Charles River verkauft Wirkstoffforschungs-Assets für rund 145 Mio. USD an IQVIA

Charles River Laboratories veräußert fünf europäische Einrichtungen für die Wirkstoffforschung an IQVIA für rund 145 Millionen US-Dollar. Die Transaktion signalisiert eine strategische Neuausrichtung auf Spezialisierung.

27. Juli 2026
Charles River verkauft Wirkstoffforschungs-Assets für rund 145 Mio. USD an IQVIA
Bild ist eine KI-generierte Illustration

Charles River Laboratories hat dem Verkauf von fünf europäischen Laboren für die Wirkstoffforschung an IQVIA für rund 145 Millionen US-Dollar zugestimmt. Die veräußerten Vermögenswerte umfassen Kapazitäten in medizinischer Chemie, Strukturbiologie und In-vitro-Pharmakologie.

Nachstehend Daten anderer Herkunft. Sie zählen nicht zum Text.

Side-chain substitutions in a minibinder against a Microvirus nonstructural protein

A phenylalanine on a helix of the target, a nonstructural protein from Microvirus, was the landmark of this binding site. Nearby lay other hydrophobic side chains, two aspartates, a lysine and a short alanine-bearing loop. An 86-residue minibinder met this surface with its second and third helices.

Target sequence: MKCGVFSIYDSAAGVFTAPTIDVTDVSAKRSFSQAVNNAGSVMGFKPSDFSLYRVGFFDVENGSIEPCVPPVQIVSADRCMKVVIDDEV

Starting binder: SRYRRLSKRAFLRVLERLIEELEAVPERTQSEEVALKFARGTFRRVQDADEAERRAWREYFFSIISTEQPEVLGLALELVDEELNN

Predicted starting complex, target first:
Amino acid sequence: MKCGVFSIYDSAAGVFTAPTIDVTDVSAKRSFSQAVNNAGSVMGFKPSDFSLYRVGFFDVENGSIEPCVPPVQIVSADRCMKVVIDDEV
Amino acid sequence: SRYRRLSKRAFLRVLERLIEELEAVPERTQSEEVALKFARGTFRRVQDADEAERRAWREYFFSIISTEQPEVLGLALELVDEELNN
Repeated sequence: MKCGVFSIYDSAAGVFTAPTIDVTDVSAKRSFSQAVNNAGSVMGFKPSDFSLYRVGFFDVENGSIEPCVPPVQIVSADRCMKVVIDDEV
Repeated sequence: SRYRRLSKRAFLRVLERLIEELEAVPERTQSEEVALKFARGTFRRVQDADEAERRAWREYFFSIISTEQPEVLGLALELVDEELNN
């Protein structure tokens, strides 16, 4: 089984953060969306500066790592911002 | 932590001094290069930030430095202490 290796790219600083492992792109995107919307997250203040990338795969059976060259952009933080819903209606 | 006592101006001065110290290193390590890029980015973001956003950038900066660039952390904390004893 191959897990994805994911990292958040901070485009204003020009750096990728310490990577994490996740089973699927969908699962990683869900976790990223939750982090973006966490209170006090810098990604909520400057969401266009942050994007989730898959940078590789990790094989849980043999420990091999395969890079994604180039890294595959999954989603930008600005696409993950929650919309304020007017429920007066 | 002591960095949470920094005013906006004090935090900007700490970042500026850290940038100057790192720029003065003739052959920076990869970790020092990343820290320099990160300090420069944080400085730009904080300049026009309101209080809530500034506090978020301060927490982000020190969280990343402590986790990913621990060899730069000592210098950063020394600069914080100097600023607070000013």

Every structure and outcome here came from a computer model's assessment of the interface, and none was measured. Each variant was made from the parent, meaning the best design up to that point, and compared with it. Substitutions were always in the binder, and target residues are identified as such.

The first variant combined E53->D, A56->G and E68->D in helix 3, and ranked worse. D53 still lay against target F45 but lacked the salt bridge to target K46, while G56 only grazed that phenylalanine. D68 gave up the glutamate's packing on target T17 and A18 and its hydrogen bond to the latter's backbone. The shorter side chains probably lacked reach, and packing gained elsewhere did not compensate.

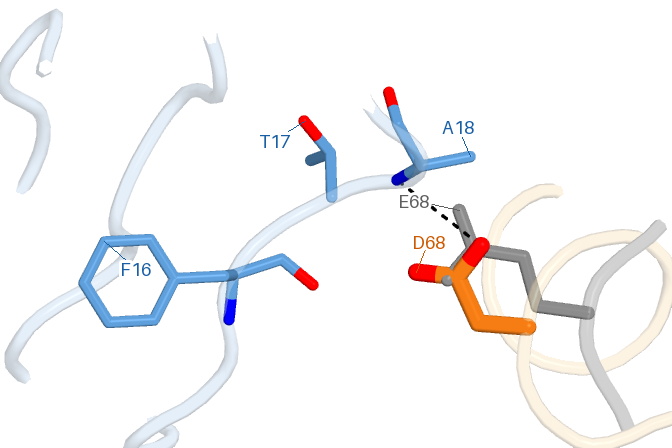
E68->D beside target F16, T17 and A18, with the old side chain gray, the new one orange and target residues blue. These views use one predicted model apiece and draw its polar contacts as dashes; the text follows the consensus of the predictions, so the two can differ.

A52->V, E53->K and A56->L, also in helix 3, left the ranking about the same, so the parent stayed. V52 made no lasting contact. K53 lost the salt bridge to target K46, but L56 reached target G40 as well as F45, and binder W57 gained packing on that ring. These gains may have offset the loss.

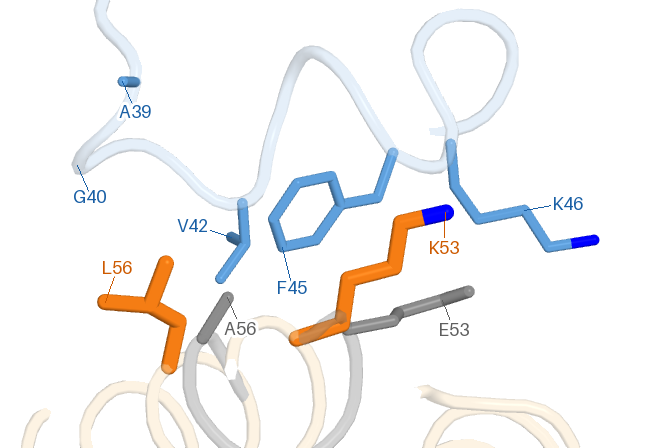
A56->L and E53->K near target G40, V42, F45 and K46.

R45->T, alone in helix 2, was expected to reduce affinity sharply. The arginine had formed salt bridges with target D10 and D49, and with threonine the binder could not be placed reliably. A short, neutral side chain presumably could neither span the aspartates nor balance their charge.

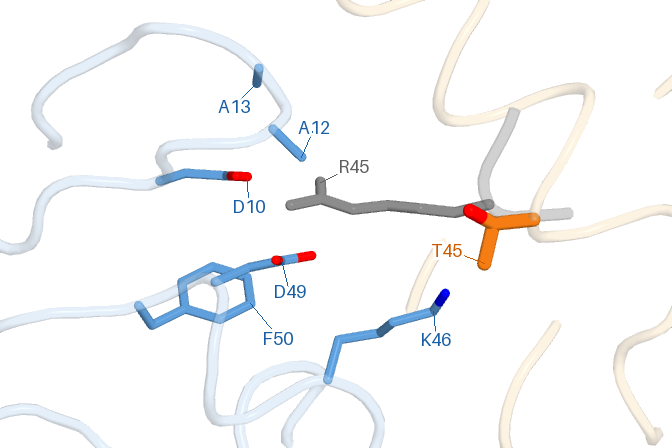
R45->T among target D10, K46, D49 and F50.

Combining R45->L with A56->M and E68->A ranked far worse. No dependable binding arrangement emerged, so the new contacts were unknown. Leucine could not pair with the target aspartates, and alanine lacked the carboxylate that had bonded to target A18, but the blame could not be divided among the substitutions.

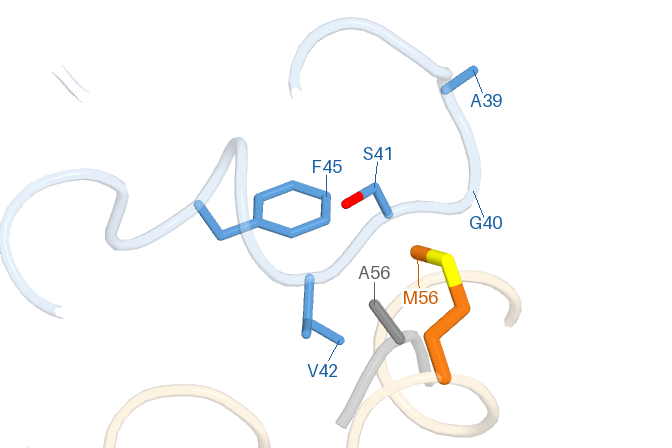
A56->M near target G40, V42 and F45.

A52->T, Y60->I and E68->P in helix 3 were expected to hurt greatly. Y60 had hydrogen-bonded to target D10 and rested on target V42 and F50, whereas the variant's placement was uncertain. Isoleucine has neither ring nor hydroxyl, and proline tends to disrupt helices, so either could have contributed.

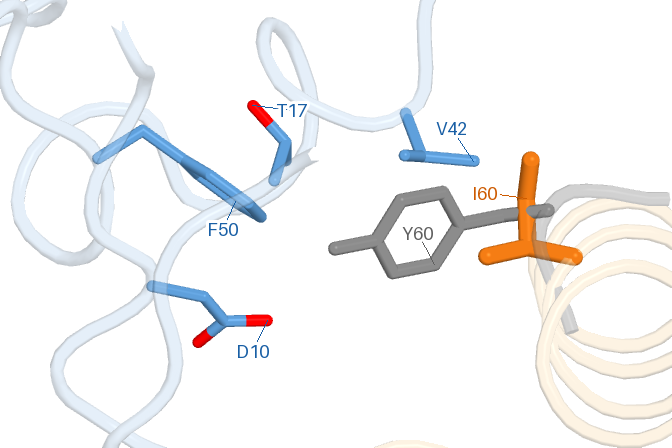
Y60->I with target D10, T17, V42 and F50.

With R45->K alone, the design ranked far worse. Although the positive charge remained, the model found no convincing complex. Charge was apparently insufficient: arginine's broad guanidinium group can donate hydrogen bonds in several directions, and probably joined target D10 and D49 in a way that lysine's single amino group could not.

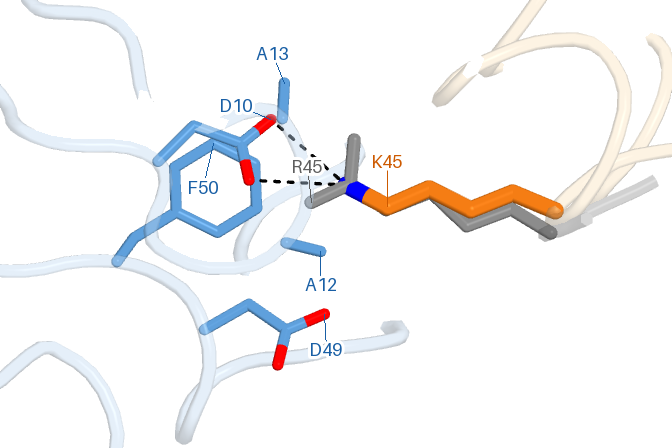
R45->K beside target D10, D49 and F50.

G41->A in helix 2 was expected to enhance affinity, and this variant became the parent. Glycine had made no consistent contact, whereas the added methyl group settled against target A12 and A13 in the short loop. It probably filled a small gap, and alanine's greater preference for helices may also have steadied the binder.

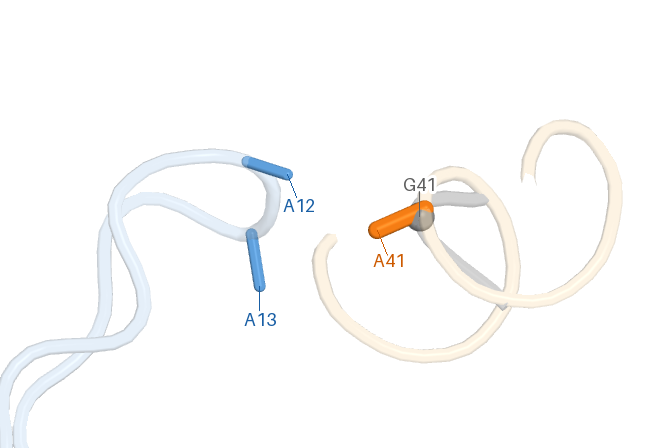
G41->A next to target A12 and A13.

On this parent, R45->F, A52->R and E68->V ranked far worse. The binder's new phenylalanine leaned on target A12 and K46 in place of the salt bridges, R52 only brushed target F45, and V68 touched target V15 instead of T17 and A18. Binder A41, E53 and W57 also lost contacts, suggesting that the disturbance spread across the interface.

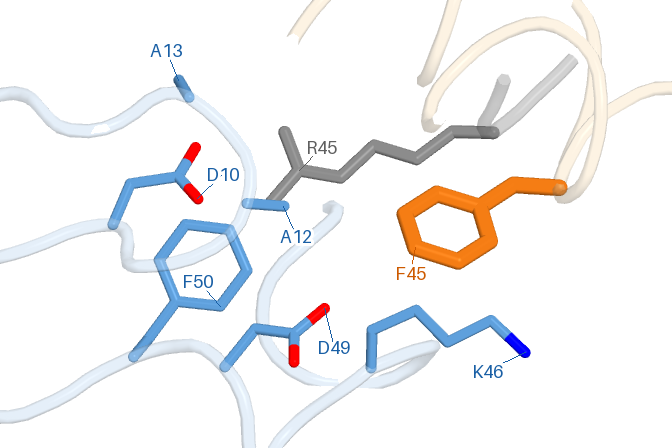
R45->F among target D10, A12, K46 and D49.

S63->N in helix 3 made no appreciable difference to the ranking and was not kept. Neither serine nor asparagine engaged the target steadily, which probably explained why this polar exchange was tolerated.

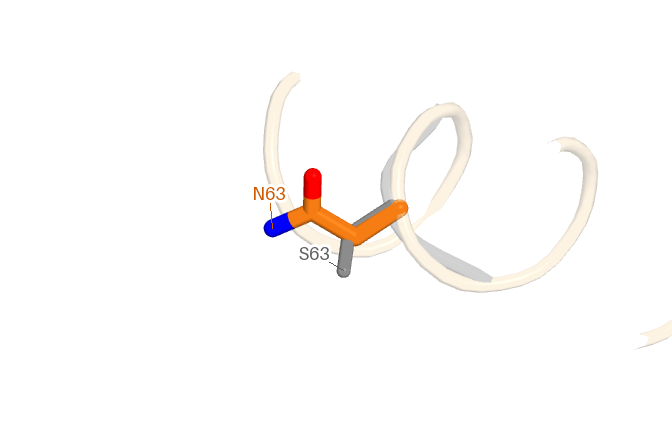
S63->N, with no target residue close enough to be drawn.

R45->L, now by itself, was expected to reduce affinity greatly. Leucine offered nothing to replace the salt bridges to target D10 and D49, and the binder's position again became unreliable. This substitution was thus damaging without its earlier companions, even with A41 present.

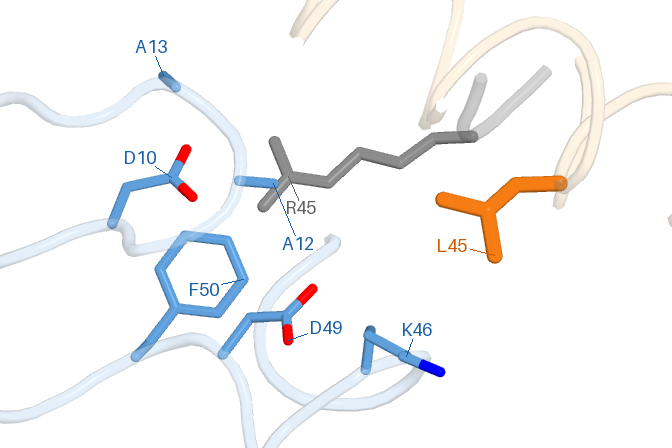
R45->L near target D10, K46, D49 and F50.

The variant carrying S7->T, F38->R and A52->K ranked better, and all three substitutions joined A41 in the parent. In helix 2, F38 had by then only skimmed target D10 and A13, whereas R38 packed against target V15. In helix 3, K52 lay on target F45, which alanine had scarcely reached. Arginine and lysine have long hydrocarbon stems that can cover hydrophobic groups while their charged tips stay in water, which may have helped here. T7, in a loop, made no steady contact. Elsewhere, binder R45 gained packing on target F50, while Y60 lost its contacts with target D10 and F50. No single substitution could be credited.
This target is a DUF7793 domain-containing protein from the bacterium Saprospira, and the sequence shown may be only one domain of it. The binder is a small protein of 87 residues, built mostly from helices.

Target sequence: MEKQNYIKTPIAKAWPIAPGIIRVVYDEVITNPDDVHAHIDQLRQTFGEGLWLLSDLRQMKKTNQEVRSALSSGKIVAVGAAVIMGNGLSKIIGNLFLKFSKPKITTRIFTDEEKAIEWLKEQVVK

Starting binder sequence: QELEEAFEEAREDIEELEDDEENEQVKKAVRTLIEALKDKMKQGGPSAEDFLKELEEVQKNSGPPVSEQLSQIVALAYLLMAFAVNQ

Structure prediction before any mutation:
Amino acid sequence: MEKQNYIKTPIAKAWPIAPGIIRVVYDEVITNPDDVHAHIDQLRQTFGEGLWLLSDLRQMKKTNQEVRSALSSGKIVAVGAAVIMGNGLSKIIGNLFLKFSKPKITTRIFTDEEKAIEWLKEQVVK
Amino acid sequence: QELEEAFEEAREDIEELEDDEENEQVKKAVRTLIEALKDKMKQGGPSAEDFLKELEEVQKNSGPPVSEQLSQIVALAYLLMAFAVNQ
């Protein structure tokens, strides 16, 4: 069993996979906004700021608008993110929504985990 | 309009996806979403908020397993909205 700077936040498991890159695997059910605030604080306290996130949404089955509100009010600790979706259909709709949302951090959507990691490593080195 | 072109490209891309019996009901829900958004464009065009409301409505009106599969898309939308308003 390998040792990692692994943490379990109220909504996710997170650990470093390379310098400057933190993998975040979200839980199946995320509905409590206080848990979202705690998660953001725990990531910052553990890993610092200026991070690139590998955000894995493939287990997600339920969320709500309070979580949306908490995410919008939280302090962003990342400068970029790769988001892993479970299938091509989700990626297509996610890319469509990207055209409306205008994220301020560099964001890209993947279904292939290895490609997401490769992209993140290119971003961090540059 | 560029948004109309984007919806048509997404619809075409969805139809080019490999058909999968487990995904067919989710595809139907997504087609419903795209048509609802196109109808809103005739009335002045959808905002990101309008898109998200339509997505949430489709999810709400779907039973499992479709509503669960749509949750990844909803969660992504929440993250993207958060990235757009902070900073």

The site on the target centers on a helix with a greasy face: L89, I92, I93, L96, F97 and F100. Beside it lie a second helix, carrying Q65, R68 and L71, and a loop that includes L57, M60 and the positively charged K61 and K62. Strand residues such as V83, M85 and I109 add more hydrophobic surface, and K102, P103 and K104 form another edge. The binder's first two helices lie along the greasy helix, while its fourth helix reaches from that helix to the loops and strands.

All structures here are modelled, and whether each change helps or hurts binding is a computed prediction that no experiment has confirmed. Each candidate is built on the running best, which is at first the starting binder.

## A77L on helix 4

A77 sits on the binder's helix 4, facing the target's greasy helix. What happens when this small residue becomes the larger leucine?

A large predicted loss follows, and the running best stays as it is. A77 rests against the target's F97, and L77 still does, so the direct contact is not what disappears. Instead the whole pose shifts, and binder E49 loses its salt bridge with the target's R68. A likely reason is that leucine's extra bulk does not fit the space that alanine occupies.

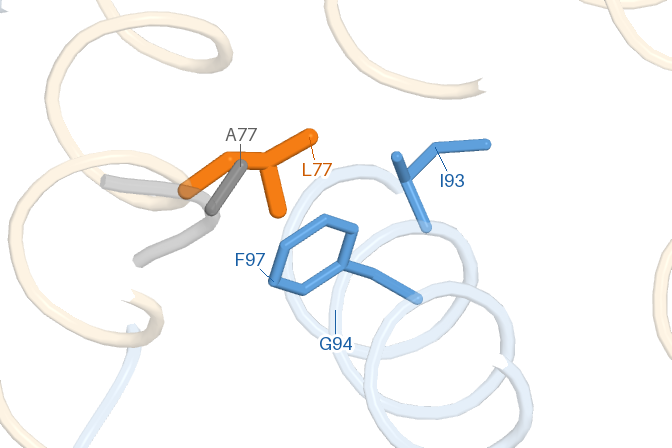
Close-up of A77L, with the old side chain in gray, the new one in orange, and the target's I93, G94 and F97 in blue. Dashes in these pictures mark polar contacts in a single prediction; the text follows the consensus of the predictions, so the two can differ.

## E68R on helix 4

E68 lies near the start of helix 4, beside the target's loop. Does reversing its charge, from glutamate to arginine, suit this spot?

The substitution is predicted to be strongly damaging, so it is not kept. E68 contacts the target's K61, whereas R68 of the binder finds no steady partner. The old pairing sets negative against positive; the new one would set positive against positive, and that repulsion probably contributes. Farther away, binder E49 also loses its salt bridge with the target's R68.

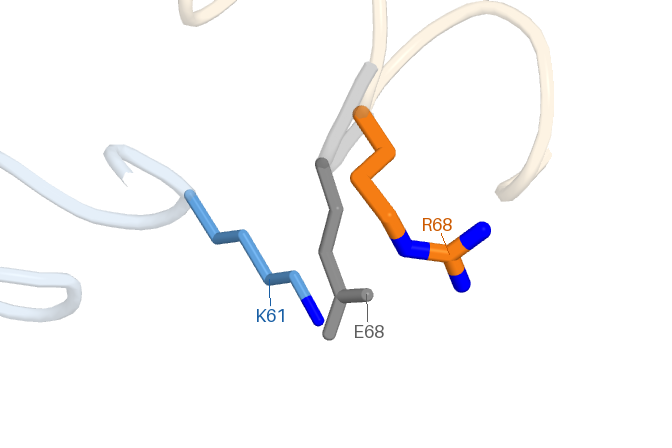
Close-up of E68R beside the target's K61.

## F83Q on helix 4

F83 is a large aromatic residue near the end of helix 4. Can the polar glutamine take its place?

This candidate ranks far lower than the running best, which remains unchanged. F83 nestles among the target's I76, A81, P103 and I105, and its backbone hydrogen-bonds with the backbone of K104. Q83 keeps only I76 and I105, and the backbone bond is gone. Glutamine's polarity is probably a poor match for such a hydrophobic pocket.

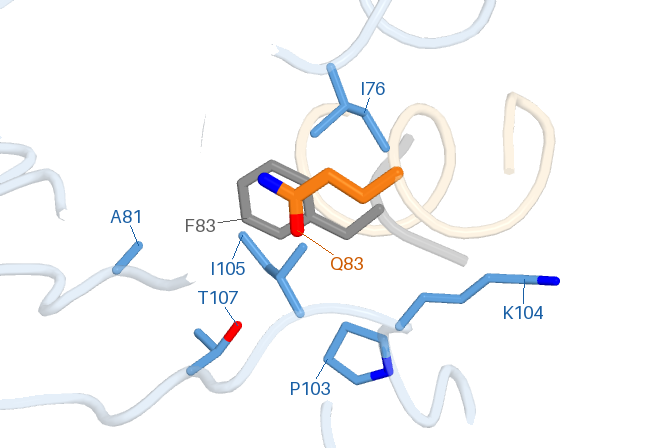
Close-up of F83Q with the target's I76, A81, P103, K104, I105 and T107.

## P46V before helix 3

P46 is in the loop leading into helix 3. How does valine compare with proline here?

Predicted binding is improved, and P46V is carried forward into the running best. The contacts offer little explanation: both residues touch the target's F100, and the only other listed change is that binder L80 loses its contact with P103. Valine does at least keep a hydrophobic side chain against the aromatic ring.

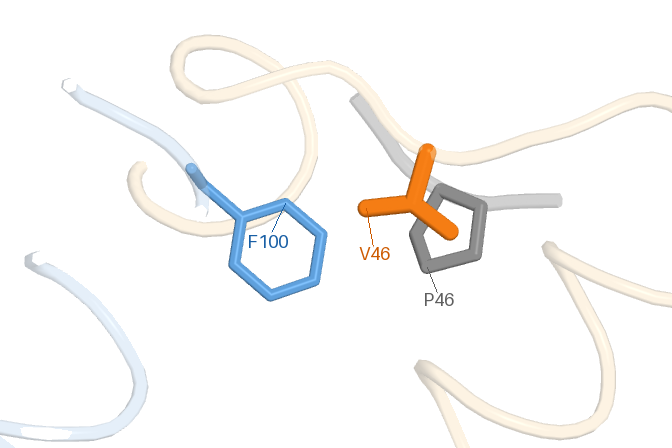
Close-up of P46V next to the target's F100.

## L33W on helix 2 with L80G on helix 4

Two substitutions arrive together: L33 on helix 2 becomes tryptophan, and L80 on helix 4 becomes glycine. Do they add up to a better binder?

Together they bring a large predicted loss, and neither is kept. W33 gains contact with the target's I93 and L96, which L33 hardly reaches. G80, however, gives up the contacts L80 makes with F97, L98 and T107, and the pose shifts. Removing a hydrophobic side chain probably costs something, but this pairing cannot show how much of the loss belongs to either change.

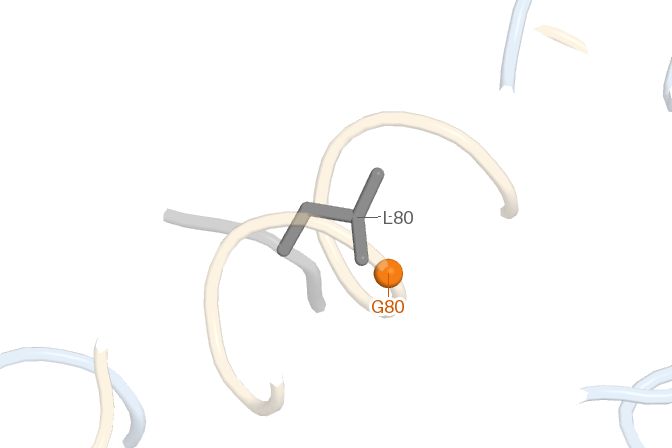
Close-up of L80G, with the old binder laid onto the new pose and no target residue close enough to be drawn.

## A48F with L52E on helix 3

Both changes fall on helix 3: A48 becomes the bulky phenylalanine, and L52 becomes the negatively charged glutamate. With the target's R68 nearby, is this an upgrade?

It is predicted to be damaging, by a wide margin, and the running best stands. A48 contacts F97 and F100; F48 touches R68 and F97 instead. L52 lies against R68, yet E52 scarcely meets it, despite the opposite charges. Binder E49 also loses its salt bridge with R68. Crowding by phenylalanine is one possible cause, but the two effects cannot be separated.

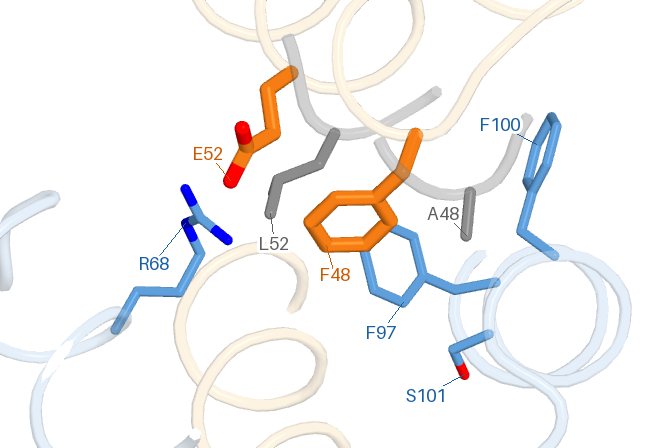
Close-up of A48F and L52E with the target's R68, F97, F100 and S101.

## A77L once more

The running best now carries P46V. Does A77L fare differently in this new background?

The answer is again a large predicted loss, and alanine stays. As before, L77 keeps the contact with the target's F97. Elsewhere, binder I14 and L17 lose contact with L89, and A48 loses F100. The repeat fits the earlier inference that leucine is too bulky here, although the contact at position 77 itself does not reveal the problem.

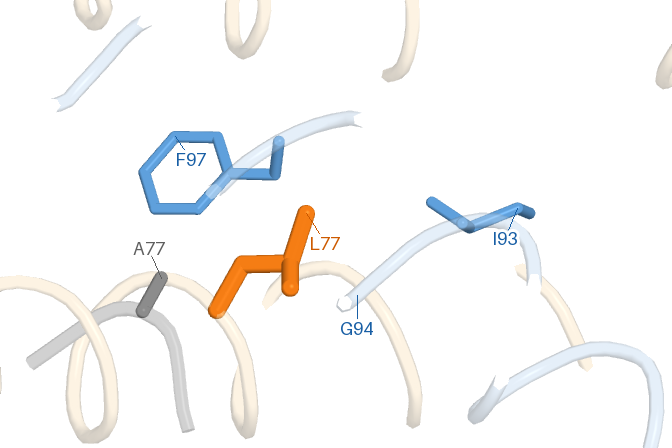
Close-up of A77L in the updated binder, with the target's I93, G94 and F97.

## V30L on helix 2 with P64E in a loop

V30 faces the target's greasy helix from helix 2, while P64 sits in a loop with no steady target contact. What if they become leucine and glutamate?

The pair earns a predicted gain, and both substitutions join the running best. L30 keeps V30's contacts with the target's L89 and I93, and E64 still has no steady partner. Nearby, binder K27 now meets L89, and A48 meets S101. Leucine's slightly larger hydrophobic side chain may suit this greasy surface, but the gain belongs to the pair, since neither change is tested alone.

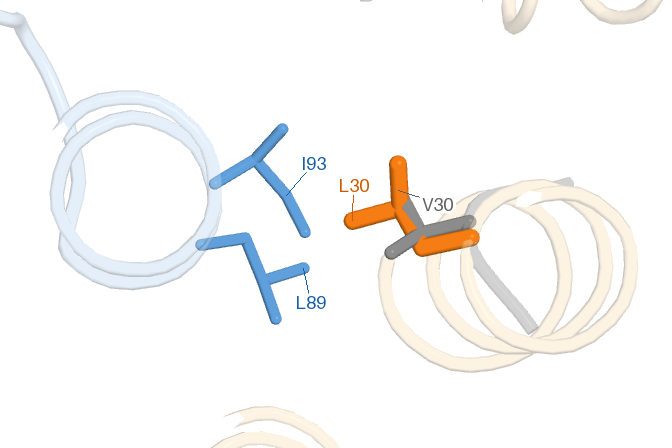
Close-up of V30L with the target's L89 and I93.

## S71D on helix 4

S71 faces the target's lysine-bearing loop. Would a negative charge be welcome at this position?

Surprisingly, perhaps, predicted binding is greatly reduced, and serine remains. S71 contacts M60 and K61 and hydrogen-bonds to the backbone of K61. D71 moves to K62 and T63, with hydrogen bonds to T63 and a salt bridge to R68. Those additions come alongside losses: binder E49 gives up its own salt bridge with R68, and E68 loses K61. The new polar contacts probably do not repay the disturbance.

Der Schritt ist eine strategische Entscheidung von Charles River, Kapital und Talente auf Bereiche mit höherer wissenschaftlicher Differenzierung zu konzentrieren. Dies folgt auf frühere Veräußerungen von CDMO- und Cell Solutions-Geschäftsbereichen, die eine Reduzierung der erwarteten Umsätze für 2025 um rund 287 Millionen US-Dollar bedeuten.

Für IQVIA stärkt die Übernahme die Position als End-to-End-Partner in der Wirkstoffforschung und -entwicklung. Da Pharmaunternehmen ihre Outsourcing-Beziehungen zunehmend auf wenige, leistungsfähigere Anbieter konzentrieren, verschaffen sich integrierte Dienstleister einen Wettbewerbsvorteil.

Das Marktforschungsunternehmen Maximize Market Research stellt fest, dass Spezialisierung und nicht Größe zu einem Schlüsselunterscheidungsmerkmal für Auftragsforschungsinstitute (CROs) wird. Diese Transaktion ist ein Beispiel für diesen Trend. Unternehmen, die sich am schnellsten an diese Marktveränderungen anpassen, werden die zukünftige Landschaft des Outsourcings in der Pharmaindustrie prägen.